● **Work to be completed**: From the first line through the one containing "structure tokens, strides", restate the listing word for word, and give no other lines.
● ● ● ● ● ● ●
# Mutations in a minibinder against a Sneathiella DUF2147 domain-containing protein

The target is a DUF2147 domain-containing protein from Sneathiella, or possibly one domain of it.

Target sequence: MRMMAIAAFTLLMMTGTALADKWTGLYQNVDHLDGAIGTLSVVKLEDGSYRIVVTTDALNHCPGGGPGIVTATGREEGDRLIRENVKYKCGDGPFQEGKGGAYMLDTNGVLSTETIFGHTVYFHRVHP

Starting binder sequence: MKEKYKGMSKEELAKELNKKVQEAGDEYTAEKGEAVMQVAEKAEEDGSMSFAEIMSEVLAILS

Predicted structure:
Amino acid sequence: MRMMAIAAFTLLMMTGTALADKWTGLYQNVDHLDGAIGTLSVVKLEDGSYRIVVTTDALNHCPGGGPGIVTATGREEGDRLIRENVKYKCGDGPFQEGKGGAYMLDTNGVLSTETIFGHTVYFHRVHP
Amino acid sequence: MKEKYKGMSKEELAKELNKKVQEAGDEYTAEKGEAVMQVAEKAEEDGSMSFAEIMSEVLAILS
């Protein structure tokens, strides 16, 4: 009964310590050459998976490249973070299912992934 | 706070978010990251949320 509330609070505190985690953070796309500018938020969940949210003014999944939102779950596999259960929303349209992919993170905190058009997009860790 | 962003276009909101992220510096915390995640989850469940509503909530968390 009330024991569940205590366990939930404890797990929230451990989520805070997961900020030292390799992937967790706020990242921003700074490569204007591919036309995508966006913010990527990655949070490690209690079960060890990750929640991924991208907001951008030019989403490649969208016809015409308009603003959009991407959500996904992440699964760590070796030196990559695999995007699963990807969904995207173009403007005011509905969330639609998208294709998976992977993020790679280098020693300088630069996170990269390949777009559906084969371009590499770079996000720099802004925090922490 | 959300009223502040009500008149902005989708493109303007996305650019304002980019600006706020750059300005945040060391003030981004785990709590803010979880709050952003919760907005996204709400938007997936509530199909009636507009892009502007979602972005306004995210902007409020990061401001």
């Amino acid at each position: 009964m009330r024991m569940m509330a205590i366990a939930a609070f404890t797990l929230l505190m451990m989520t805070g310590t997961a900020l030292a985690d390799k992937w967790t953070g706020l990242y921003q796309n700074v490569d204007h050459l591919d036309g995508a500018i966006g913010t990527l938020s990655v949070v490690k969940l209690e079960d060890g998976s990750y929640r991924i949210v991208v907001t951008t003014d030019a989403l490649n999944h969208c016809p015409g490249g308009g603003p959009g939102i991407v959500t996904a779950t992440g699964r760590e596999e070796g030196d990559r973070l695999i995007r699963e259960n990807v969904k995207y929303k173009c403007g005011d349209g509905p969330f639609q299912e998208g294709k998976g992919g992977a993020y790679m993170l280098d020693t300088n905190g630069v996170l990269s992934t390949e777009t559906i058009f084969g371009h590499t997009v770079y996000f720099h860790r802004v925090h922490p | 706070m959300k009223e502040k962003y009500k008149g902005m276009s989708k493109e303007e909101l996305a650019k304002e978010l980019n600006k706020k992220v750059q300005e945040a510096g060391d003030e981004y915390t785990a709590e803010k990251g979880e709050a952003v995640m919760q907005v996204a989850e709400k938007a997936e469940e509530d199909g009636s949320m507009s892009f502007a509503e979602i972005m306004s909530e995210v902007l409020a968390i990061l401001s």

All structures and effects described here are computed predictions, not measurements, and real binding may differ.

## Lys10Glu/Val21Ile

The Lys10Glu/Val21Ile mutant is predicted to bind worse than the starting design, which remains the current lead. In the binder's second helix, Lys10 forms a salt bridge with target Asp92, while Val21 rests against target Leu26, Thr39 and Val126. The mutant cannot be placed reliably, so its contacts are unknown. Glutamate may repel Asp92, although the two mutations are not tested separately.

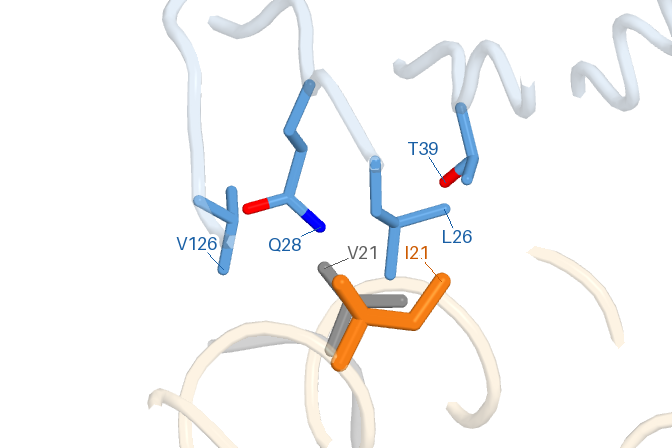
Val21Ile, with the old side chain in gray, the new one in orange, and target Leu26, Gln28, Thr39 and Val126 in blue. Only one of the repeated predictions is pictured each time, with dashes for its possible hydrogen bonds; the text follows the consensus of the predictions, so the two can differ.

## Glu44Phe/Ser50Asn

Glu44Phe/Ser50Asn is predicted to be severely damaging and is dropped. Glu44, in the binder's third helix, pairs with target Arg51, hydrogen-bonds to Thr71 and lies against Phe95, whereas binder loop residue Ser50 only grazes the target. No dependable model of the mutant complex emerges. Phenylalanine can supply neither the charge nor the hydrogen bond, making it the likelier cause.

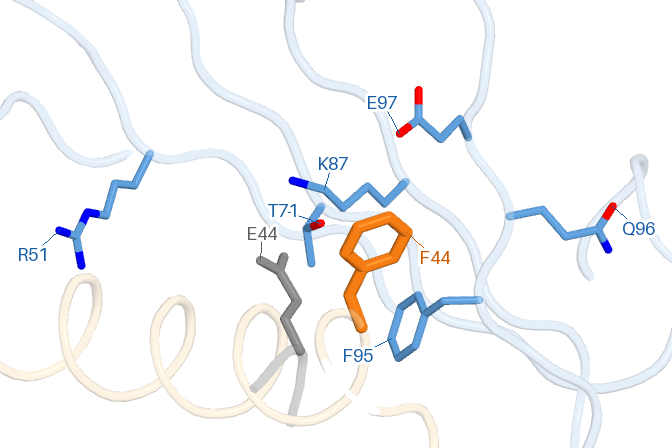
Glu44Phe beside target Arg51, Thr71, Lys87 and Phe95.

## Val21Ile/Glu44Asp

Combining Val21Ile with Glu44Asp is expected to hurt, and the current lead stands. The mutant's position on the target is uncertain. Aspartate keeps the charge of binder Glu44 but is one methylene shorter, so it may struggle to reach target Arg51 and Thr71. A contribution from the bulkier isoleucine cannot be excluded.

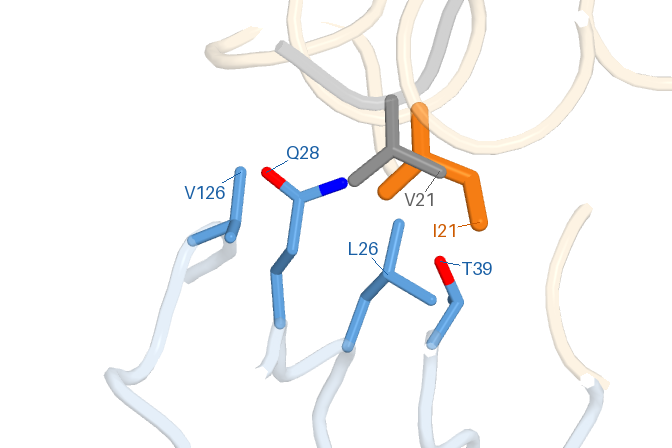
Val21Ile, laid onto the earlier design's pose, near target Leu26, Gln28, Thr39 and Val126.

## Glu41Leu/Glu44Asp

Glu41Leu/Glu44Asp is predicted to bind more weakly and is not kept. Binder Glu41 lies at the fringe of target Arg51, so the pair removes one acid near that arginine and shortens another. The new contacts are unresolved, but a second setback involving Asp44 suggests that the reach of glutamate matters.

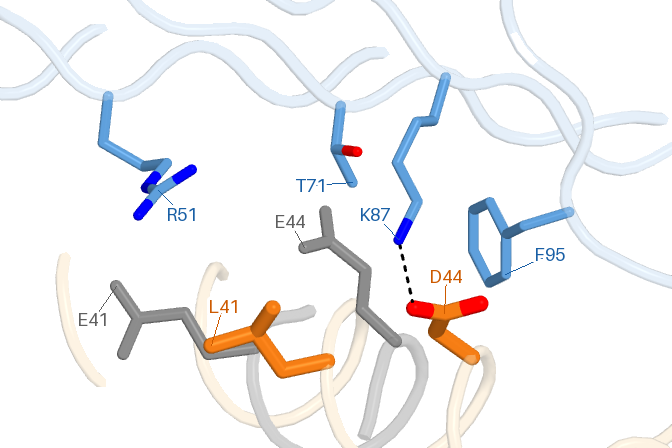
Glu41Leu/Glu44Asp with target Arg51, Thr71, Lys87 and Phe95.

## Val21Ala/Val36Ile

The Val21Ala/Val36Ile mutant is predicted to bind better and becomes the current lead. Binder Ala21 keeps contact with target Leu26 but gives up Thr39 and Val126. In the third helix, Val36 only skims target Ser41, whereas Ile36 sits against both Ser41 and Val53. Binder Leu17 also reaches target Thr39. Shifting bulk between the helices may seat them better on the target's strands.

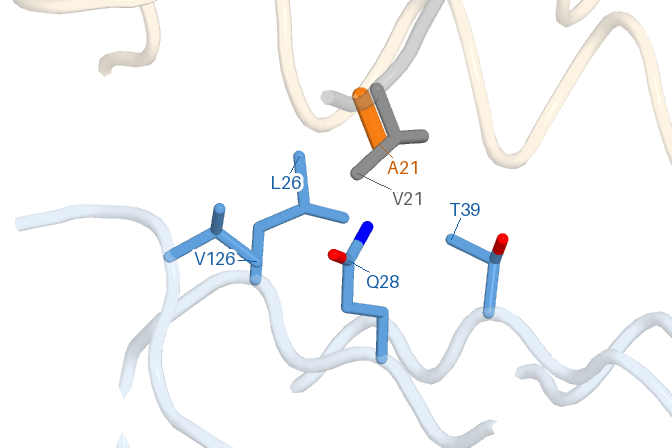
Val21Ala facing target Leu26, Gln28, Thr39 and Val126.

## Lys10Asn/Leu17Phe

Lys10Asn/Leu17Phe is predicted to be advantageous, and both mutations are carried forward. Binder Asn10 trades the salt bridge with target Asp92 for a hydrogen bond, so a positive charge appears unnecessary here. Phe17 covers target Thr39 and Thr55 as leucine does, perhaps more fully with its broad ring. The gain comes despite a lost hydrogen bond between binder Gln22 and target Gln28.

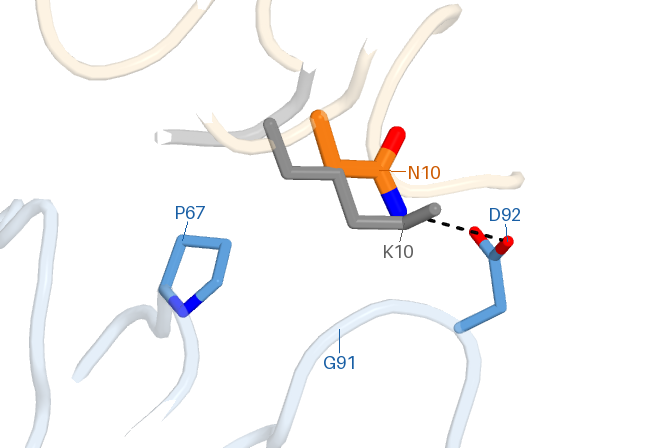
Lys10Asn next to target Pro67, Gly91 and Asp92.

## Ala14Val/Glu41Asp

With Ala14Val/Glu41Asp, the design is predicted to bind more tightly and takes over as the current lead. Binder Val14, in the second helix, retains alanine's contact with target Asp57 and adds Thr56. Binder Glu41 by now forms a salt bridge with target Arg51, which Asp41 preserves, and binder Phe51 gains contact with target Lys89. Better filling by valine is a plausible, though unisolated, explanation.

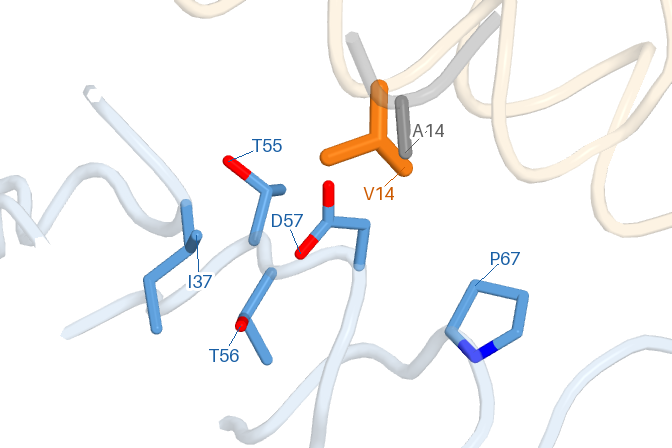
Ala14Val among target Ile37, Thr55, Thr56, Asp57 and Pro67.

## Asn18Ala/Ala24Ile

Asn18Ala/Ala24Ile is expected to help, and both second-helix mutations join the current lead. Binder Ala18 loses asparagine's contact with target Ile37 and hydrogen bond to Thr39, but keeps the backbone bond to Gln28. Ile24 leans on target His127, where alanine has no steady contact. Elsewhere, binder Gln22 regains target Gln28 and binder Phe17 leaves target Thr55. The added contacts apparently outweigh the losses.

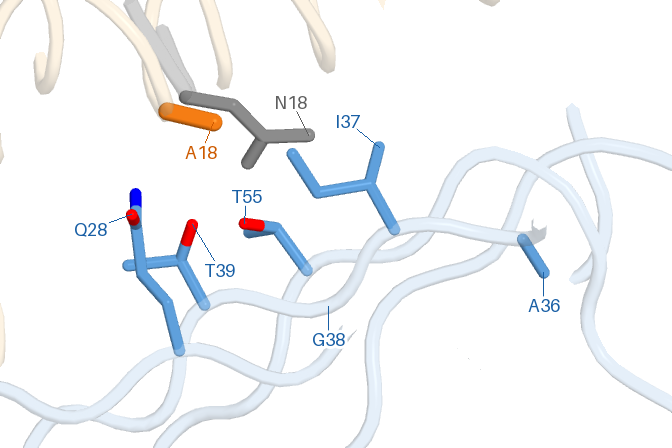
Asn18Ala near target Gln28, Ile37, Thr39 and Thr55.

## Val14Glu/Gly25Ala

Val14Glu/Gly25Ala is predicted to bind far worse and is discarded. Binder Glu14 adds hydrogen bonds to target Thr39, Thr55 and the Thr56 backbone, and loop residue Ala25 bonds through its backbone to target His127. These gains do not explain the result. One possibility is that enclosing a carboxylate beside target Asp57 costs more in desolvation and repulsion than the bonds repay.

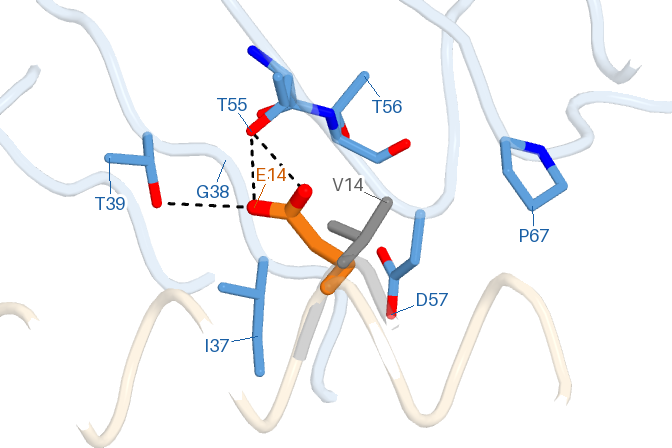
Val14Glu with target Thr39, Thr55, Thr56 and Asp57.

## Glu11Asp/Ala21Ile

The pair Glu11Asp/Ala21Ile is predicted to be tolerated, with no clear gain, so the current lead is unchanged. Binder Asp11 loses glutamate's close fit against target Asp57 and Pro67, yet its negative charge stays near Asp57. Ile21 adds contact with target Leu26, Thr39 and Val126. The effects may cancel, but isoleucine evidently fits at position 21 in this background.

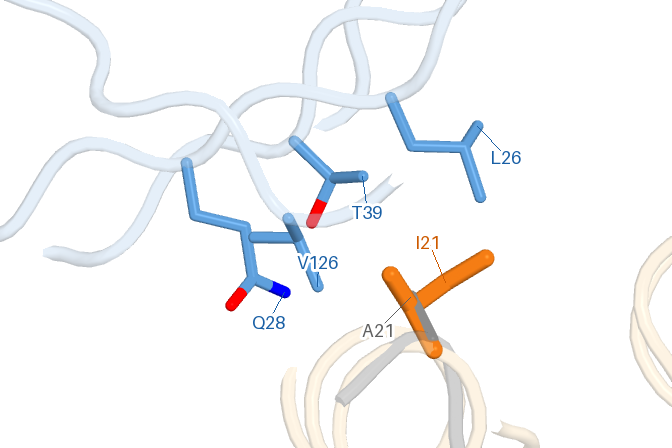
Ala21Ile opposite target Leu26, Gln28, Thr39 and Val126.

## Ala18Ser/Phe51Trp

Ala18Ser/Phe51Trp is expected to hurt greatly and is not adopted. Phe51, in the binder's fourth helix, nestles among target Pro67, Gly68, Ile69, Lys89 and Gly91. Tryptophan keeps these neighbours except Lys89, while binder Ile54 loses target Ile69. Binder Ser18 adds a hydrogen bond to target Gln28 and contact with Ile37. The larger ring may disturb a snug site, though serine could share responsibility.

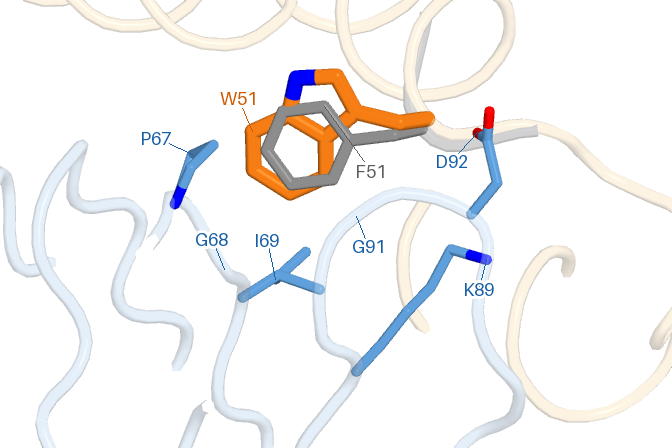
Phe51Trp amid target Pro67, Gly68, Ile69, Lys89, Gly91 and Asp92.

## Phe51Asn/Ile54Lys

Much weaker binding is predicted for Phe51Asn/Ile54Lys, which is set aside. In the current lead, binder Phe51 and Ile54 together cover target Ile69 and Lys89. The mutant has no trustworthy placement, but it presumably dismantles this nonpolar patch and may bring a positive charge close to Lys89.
● ● ● ● ● ● ●
● **Exercise response**:
# Mutations in a minibinder against a Sneathiella DUF2147 domain-containing protein

The target is a DUF2147 domain-containing protein from Sneathiella, or possibly one domain of it.

Target sequence: MRMMAIAAFTLLMMTGTALADKWTGLYQNVDHLDGAIGTLSVVKLEDGSYRIVVTTDALNHCPGGGPGIVTATGREEGDRLIRENVKYKCGDGPFQEGKGGAYMLDTNGVLSTETIFGHTVYFHRVHP

Starting binder sequence: MKEKYKGMSKEELAKELNKKVQEAGDEYTAEKGEAVMQVAEKAEEDGSMSFAEIMSEVLAILS

Predicted structure:
Amino acid sequence: MRMMAIAAFTLLMMTGTALADKWTGLYQNVDHLDGAIGTLSVVKLEDGSYRIVVTTDALNHCPGGGPGIVTATGREEGDRLIRENVKYKCGDGPFQEGKGGAYMLDTNGVLSTETIFGHTVYFHRVHP
Amino acid sequence: MKEKYKGMSKEELAKELNKKVQEAGDEYTAEKGEAVMQVAEKAEEDGSMSFAEIMSEVLAILS
């Protein structure tokens, strides 16, 4: 009964310590050459998976490249973070299912992934 | 706070978010990251949320 509330609070505190985690953070796309500018938020969940949210003014999944939102779950596999259960929303349209992919993170905190058009997009860790 | 962003276009909101992220510096915390995640989850469940509503909530968390 009330024991569940205590366990939930404890797990929230451990989520805070997961900020030292390799992937967790706020990242921003700074490569204007591919036309995508966006913010990527990655949070490690209690079960060890990750929640991924991208907001951008030019989403490649969208016809015409308009603003959009991407959500996904992440699964760590070796030196990559695999995007699963990807969904995207173009403007005011509905969330639609998208294709998976992977993020790679280098020693300088630069996170990269390949777009559906084969371009590499770079996000720099802004925090922490 | 959300009223502040009500008149902005989708493109303007996305650019304002980019600006706020750059300005945040060391003030981004785990709590803010979880709050952003919760907005996204709400938007997936509530199909009636507009892009502007979602972005306004995210902007409020990061401001």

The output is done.